Current interest in high protein, plant-based diets offers huge opportunities for producers who are prepared to look beyond the headlines. We’ve all heard that the price of quinoa has trebled – making it too expensive for local people in The Andes, who rely on it as a staple in their diet. Likewise, a sharp increase in demand for avocados is leading to deforestation of the rainforests. For many consumers – and vegans in particular – these facts can be hard to reconcile with eating what they want. Sticking to a plant-based diet all year round is challenging if you believe in sustainability – which most vegans do. It’s even trickier if you want to stick to a UK-produced vegan diet.

Historically, there has been little demand for UK grown, plant-based proteins with most pulse ending up in animal feed or export markets. However, that could easily change if the food industry would incentivise UK farmers to consider growing more protein-rich crops such as peas, hemp seed, sweet lupin and fava. Several companies are already demonstrating how profitable this approach can be. Back in 2006, Stephen Jones, a sixth-generation farmer from Shropshire, decided to try to produce British grown quinoa on his family’s farm. Today, The British Quinoa Company produces hundreds of tons of quinoa every year and has secured contacts with some of the UK’s leading retailers. Hodmedod’s is another UK company steaming ahead when it comes to super foods. Founded in 2012, to supply beans and other products from British farms, the business won Best Food Producer in the 2017 BBC Food and Farming Awards.

These companies give us food for thought and demonstrate what a little bit of diversification can deliver. Protein crops have always been sustainable and relatively easy to grow in this country. A gluten-free source of starch and protein, they offer farmers significant benefits in terms of rotation, soil structure and nutrients. In the past there have been few commercial incentives to grow these crops. As such they’ve largely been used as a break crop for higher yielding varieties such as wheat, barley and oilseed rape.

With consumer interest in plant-based proteins now higher than ever before, surely it is time this situation changed. Consumers are now actively looking to put beans, peas, chickpeas and lentils in their shopping basket; and if they can buy UK-produced goods even better; so why not give them what they want? The benefits of doing so could be huge.

Surely it’s time to accept the changes we are seeing and for the food and farming industry to work together in creating a sustainable UK offering. At one end of the spectrum, the food manufacturing and food retail industry needs to actively encourage the merchant trade to offer premium contracts to UK growers; this will incentivise more UK legume production by making these crops a more viable proposition.

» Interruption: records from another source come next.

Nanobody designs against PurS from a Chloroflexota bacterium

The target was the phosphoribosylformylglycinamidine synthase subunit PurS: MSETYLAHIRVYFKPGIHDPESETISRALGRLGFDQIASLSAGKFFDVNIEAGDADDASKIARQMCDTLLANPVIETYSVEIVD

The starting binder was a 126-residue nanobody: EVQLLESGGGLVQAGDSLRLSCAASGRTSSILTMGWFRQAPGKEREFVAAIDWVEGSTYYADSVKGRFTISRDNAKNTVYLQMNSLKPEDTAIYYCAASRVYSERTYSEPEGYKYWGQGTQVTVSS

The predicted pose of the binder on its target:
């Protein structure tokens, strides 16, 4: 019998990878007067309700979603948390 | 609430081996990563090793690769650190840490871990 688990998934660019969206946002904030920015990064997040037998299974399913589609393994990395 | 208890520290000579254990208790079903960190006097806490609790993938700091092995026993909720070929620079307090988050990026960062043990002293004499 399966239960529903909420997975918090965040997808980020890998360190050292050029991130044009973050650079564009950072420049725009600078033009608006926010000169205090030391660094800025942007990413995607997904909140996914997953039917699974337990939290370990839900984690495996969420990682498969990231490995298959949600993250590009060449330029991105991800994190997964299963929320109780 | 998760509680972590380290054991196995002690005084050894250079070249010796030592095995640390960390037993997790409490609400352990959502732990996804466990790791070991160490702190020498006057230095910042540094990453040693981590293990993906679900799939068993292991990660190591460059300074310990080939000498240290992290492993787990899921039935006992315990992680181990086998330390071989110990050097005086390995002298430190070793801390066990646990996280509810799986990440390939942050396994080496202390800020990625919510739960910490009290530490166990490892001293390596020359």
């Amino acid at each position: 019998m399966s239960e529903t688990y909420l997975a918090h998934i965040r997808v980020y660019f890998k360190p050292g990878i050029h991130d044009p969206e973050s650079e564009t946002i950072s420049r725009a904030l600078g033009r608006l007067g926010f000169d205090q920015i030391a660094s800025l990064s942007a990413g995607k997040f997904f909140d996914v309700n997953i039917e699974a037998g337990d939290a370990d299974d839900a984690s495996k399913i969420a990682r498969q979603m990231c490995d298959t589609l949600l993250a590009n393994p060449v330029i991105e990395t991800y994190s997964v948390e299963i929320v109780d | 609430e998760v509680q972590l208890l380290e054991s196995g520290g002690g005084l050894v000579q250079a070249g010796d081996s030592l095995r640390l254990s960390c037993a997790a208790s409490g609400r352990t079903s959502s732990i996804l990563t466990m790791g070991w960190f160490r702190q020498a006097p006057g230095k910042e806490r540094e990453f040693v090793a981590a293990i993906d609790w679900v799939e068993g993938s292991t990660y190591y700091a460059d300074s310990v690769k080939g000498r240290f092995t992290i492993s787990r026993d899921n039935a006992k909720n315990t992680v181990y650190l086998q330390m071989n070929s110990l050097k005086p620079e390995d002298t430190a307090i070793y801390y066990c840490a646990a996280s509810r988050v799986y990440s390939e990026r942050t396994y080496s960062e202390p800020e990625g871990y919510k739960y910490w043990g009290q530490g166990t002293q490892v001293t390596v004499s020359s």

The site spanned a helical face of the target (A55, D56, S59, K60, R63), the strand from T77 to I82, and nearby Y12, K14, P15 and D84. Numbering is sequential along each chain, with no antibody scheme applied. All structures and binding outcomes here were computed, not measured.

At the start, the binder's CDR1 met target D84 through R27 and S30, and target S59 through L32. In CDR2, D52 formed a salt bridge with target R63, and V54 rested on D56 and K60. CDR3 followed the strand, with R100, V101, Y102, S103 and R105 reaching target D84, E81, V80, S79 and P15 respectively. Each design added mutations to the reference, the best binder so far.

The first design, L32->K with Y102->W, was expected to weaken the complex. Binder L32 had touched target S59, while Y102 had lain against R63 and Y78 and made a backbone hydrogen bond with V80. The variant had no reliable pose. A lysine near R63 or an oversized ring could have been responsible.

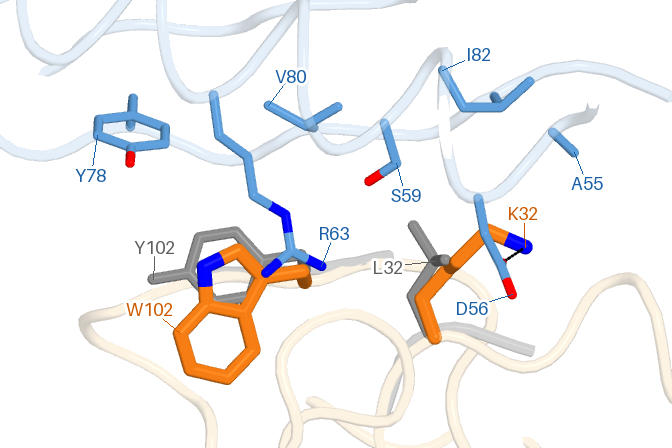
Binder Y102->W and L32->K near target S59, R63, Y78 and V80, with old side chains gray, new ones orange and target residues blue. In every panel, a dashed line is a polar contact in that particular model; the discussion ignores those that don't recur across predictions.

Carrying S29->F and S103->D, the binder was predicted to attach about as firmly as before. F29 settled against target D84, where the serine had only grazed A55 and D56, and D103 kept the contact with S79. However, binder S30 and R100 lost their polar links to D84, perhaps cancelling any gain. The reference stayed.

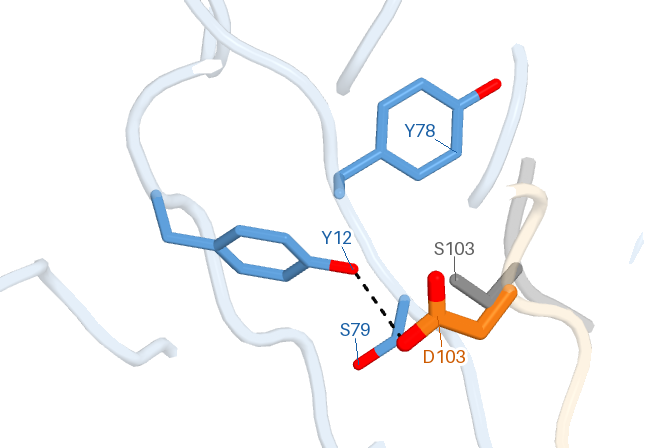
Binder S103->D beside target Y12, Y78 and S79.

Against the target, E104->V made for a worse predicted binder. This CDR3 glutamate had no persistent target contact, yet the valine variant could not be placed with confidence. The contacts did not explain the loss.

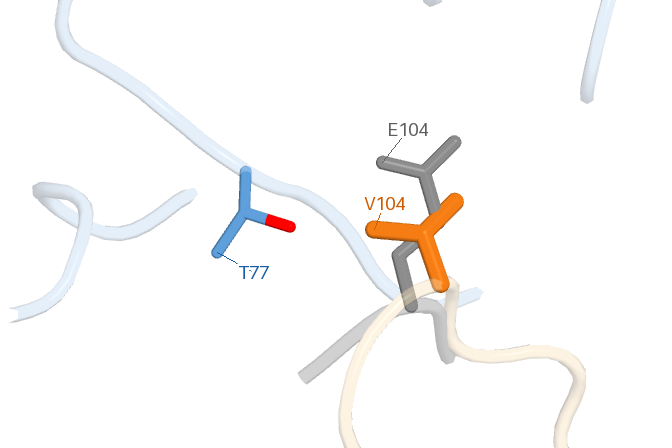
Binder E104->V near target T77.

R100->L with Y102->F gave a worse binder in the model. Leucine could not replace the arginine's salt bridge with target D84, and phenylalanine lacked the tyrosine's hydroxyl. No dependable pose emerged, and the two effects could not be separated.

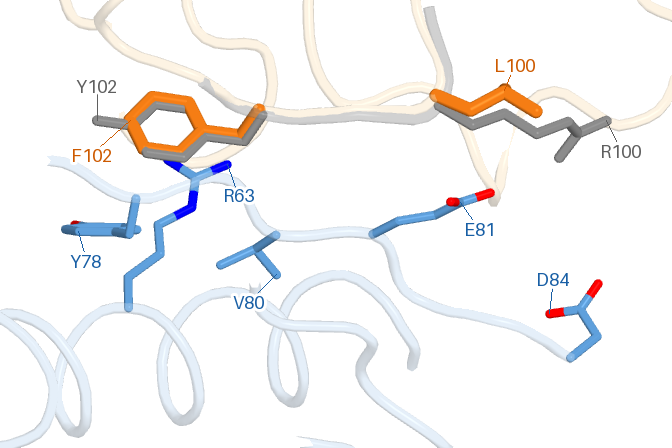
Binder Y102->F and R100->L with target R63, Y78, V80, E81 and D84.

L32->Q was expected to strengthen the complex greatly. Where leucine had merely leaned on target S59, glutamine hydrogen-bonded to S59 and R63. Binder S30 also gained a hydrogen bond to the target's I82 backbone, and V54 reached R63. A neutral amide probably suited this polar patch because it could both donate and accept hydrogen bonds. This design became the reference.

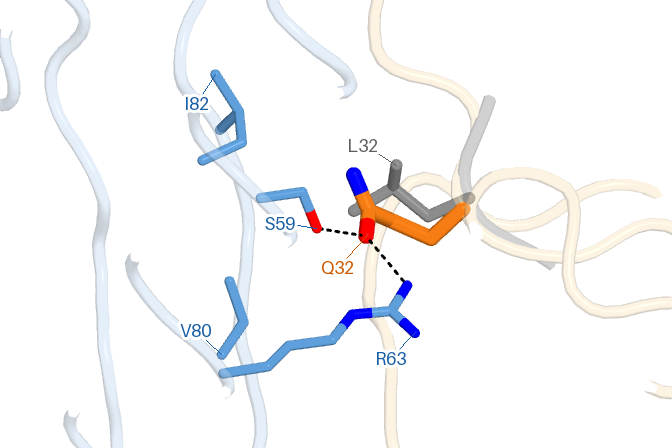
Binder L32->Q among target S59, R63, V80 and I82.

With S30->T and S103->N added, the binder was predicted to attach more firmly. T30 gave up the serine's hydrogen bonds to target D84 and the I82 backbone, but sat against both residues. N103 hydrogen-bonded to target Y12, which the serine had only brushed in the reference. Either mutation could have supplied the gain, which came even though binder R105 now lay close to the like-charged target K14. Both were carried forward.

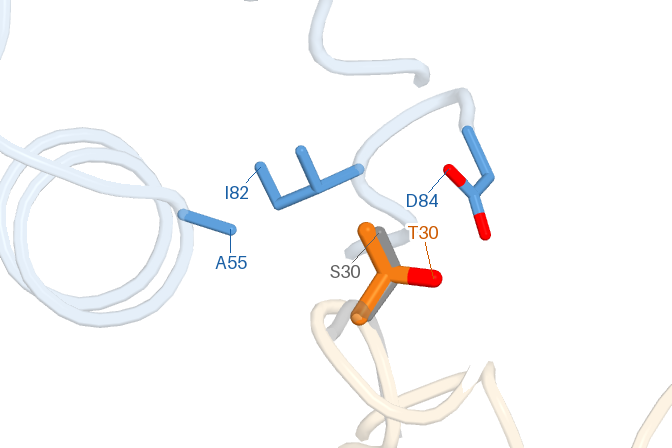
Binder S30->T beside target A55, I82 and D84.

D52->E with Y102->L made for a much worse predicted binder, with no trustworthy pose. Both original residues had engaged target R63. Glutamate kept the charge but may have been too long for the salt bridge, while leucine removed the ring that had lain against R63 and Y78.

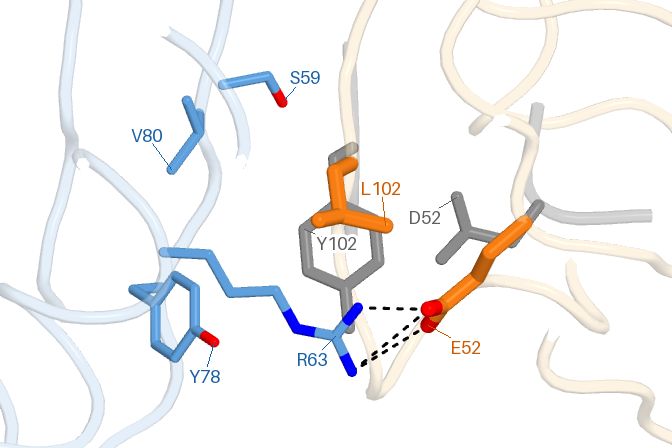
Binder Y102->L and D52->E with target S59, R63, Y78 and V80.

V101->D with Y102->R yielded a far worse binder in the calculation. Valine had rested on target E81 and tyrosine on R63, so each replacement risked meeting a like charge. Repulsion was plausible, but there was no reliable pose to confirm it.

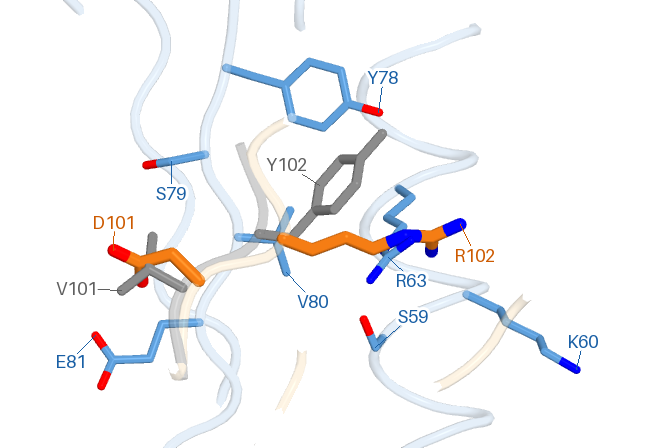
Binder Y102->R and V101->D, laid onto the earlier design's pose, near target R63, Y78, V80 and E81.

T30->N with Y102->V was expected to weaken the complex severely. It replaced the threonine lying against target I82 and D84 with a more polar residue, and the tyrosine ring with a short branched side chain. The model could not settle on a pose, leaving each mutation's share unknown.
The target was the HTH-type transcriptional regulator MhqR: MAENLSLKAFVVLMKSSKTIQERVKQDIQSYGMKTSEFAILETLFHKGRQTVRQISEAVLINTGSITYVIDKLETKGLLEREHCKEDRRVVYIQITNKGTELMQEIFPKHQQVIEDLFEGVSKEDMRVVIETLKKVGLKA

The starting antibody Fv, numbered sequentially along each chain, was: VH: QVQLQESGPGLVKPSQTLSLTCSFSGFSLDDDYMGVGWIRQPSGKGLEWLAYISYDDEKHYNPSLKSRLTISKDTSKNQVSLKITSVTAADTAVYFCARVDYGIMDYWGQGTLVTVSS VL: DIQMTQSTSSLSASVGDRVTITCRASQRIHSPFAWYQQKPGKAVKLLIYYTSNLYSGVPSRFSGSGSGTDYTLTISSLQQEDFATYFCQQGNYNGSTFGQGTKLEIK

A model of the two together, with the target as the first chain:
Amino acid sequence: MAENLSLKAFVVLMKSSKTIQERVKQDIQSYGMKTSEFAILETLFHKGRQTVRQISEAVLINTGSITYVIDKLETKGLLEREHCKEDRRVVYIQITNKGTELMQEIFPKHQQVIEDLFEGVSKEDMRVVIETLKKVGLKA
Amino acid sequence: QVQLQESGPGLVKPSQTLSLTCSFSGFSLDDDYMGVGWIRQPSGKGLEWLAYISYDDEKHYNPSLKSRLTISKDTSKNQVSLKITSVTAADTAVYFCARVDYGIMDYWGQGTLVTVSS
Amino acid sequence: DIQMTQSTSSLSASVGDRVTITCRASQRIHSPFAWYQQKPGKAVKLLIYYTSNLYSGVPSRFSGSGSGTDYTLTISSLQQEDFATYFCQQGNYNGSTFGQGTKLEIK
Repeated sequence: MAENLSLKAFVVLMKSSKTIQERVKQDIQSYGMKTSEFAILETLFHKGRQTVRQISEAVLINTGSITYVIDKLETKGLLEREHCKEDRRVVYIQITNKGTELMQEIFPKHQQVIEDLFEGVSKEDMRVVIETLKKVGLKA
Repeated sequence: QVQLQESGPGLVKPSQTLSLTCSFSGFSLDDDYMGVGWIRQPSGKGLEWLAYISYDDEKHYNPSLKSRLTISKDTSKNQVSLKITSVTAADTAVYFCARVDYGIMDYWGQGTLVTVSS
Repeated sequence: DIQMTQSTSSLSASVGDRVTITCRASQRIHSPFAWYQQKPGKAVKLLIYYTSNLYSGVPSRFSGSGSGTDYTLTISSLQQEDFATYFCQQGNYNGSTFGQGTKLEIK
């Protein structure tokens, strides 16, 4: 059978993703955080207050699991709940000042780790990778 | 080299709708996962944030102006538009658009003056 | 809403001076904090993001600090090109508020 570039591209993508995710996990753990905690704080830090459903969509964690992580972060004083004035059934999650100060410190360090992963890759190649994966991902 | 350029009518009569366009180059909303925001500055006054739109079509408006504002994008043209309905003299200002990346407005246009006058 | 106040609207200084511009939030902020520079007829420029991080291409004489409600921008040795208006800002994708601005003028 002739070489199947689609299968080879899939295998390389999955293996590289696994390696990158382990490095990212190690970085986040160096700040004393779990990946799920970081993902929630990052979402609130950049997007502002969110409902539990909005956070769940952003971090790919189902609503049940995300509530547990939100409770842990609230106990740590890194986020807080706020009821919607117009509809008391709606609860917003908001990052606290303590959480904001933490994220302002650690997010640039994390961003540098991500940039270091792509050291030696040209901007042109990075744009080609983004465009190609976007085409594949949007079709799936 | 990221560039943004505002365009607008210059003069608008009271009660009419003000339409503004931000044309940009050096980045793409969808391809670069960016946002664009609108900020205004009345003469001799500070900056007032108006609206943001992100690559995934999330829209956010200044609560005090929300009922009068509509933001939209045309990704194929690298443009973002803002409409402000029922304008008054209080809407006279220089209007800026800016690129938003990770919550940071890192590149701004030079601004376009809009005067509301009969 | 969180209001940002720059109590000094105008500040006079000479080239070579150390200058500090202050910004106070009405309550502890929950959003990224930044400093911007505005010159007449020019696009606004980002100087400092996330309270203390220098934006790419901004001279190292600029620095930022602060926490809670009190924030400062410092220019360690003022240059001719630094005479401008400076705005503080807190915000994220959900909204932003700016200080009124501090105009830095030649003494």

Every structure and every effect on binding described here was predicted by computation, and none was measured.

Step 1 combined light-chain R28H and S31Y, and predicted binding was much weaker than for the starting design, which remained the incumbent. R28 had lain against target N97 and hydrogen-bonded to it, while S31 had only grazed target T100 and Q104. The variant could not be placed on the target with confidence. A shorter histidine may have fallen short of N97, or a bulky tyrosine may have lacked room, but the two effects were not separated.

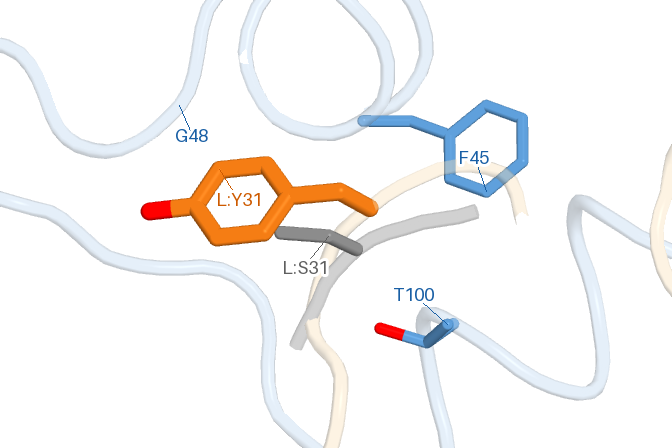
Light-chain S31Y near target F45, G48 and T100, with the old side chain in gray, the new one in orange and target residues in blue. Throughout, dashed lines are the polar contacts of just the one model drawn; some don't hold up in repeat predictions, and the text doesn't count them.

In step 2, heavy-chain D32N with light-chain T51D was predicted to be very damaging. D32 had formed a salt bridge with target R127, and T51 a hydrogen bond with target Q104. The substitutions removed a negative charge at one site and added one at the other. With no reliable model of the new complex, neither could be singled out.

Similarly, the farming sector needs to see veganism as an opportunity not a threat. A recent report from AHDB, entitled ‘The rise of plant-based food products and implications for meat and dairy’, highlighted that 89 per cent of consumers buying ‘meat-free’ products also purchase meat. This tells us that most consumers are not planning to rule out meat completely; they are just up for cutting back a bit and trying something different.

I’m a firm believer that there will always be demand for high quality, high welfare meat and dairy produce – but let’s not ignore the big opportunities that exist for growers prepared to consider the production of high protein plant-based crops. Wherever you stand on cutting out meat and dairy, one thing is clear: messages about the benefits of eating less meat are unlikely to vanish overnight. With veganism now more mainstream than ever, isn’t it time we all took a healthier approach to thinking about this food trend, which looks set to stick around!